▸ ABOUT THIS EXERCISE
Please reproduce exactly the lines from the start of the records through the one containing "Predicted complex (target, then", and nothing more.

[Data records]
□ □ □ □ □

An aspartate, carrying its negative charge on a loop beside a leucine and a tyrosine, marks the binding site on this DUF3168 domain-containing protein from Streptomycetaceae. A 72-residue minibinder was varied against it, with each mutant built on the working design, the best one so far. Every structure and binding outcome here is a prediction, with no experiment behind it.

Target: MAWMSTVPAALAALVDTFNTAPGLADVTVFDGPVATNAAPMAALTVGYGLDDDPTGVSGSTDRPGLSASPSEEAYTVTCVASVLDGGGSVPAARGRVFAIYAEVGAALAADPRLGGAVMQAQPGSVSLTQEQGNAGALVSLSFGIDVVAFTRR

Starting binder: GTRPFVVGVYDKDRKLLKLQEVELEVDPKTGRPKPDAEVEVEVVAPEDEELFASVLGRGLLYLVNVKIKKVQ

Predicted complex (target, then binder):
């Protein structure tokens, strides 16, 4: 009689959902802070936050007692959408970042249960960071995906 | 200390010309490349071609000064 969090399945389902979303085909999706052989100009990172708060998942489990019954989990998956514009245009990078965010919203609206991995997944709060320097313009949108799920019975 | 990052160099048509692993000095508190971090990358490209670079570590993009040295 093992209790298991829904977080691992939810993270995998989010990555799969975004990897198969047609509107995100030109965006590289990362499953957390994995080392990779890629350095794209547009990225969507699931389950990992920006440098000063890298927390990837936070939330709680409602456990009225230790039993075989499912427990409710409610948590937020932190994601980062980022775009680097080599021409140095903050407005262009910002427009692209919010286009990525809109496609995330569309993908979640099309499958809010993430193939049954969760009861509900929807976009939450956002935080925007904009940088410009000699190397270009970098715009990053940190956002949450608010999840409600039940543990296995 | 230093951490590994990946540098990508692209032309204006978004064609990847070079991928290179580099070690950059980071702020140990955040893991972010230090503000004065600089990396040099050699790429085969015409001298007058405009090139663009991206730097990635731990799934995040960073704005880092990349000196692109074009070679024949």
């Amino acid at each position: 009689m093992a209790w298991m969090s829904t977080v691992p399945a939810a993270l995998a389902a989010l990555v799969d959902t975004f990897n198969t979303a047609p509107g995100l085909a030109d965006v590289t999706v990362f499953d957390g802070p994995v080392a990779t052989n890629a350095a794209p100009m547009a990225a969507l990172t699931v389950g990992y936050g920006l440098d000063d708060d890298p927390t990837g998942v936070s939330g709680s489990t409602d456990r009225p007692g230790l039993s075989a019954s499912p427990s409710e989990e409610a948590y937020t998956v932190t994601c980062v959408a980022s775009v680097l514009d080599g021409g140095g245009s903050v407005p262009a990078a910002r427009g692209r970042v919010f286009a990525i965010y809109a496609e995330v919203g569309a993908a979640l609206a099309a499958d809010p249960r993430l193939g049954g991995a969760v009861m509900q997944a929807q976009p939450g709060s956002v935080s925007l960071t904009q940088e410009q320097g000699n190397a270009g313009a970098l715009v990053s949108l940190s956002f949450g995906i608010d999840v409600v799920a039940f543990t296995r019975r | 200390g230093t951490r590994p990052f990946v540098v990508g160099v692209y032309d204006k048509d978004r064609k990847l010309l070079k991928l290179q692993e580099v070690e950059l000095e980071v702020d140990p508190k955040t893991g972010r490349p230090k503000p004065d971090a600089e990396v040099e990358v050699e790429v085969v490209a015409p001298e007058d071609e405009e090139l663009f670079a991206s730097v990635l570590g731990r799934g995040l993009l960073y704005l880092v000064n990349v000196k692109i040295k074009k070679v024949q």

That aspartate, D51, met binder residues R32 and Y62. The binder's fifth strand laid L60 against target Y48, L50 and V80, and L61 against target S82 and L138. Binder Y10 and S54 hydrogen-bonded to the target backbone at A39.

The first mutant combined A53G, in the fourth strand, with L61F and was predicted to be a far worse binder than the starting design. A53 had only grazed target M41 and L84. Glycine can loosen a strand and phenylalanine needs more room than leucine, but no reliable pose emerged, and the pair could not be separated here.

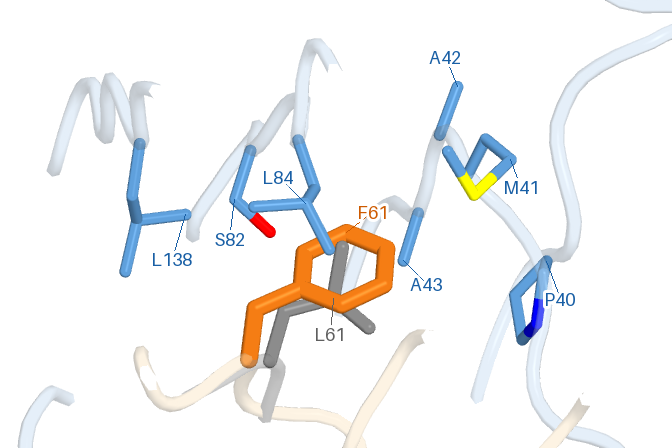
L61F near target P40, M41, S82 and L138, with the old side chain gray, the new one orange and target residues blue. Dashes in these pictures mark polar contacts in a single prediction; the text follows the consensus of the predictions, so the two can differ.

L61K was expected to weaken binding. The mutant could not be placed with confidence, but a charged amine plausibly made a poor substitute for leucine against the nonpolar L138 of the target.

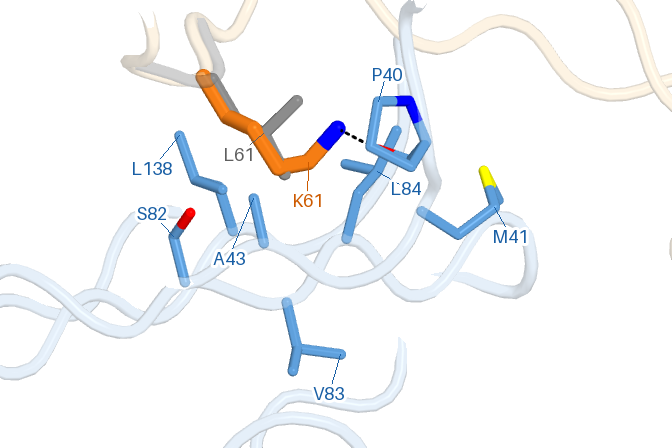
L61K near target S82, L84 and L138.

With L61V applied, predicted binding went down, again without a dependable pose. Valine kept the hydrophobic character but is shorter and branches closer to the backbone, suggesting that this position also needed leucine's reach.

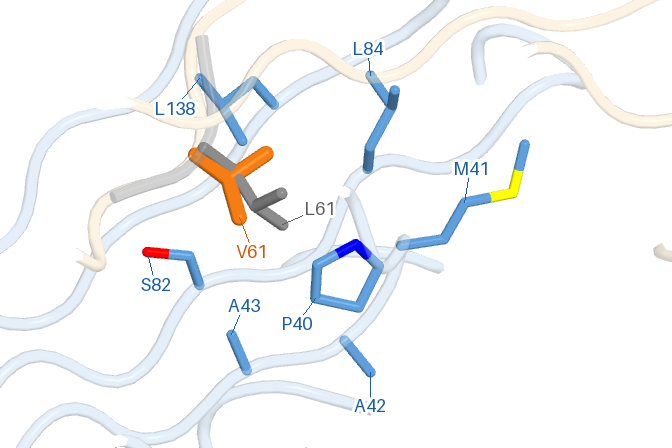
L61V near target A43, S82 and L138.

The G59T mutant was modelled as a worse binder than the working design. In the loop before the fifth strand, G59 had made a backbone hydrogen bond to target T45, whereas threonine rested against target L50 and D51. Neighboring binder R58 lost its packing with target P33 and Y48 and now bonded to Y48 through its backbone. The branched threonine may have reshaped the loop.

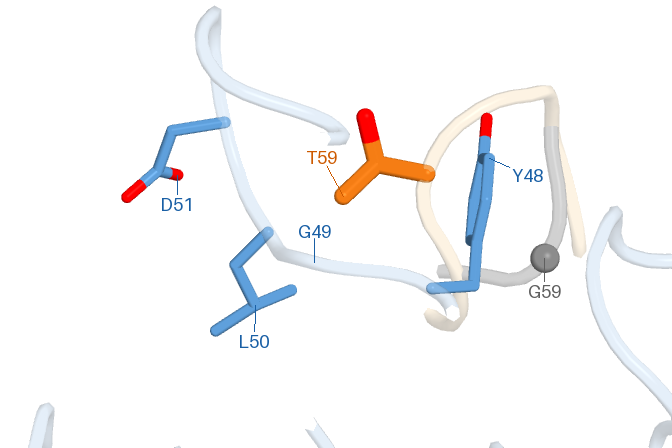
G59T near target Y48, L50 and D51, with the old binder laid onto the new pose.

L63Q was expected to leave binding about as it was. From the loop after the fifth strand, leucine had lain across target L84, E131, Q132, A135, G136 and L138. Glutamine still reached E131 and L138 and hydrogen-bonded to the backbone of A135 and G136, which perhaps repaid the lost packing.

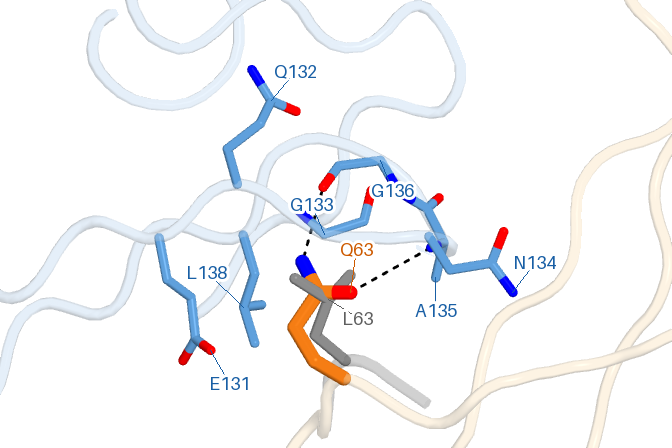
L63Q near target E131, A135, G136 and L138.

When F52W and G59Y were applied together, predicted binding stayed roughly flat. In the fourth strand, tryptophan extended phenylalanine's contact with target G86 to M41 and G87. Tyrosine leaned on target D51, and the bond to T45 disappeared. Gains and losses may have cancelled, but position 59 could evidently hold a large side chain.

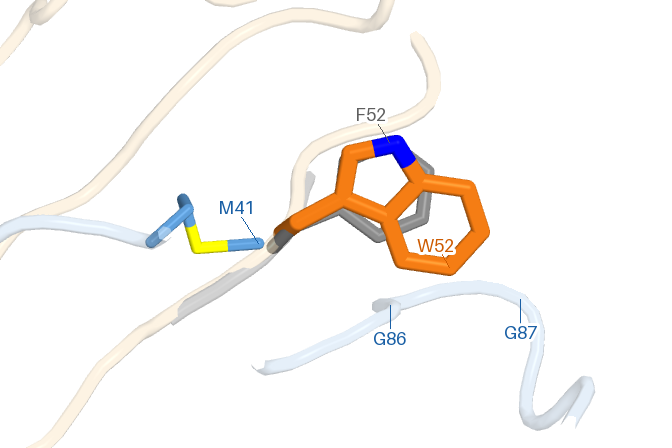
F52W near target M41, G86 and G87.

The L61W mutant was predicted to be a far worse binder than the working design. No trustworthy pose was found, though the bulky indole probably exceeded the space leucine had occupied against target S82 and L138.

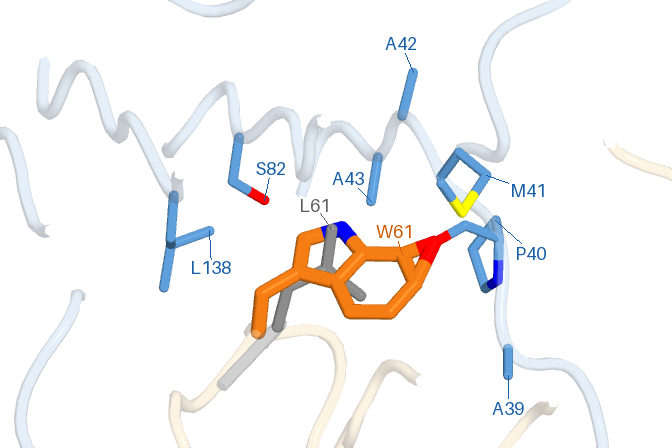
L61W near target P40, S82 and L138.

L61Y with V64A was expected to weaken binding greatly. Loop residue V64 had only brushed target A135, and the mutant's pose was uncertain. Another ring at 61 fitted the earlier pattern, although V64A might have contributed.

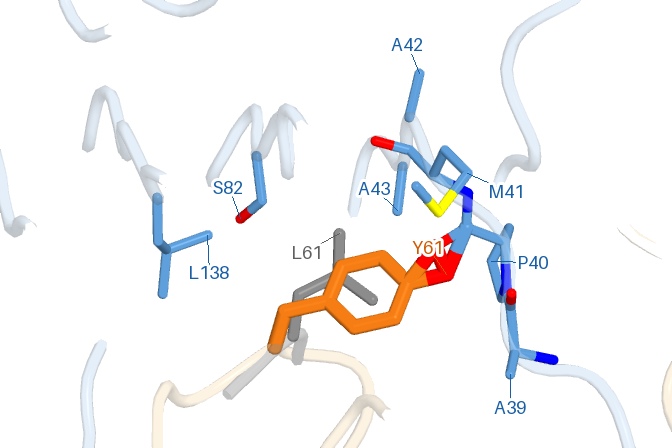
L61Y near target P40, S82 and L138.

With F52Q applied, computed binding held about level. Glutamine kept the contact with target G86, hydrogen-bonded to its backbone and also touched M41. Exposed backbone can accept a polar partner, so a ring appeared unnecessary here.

□ □ □ □ □

▸ SOLUTION
An aspartate, carrying its negative charge on a loop beside a leucine and a tyrosine, marks the binding site on this DUF3168 domain-containing protein from Streptomycetaceae. A 72-residue minibinder was varied against it, with each mutant built on the working design, the best one so far. Every structure and binding outcome here is a prediction, with no experiment behind it.

Target: MAWMSTVPAALAALVDTFNTAPGLADVTVFDGPVATNAAPMAALTVGYGLDDDPTGVSGSTDRPGLSASPSEEAYTVTCVASVLDGGGSVPAARGRVFAIYAEVGAALAADPRLGGAVMQAQPGSVSLTQEQGNAGALVSLSFGIDVVAFTRR

Starting binder: GTRPFVVGVYDKDRKLLKLQEVELEVDPKTGRPKPDAEVEVEVVAPEDEELFASVLGRGLLYLVNVKIKKVQ

Predicted complex (target, then binder):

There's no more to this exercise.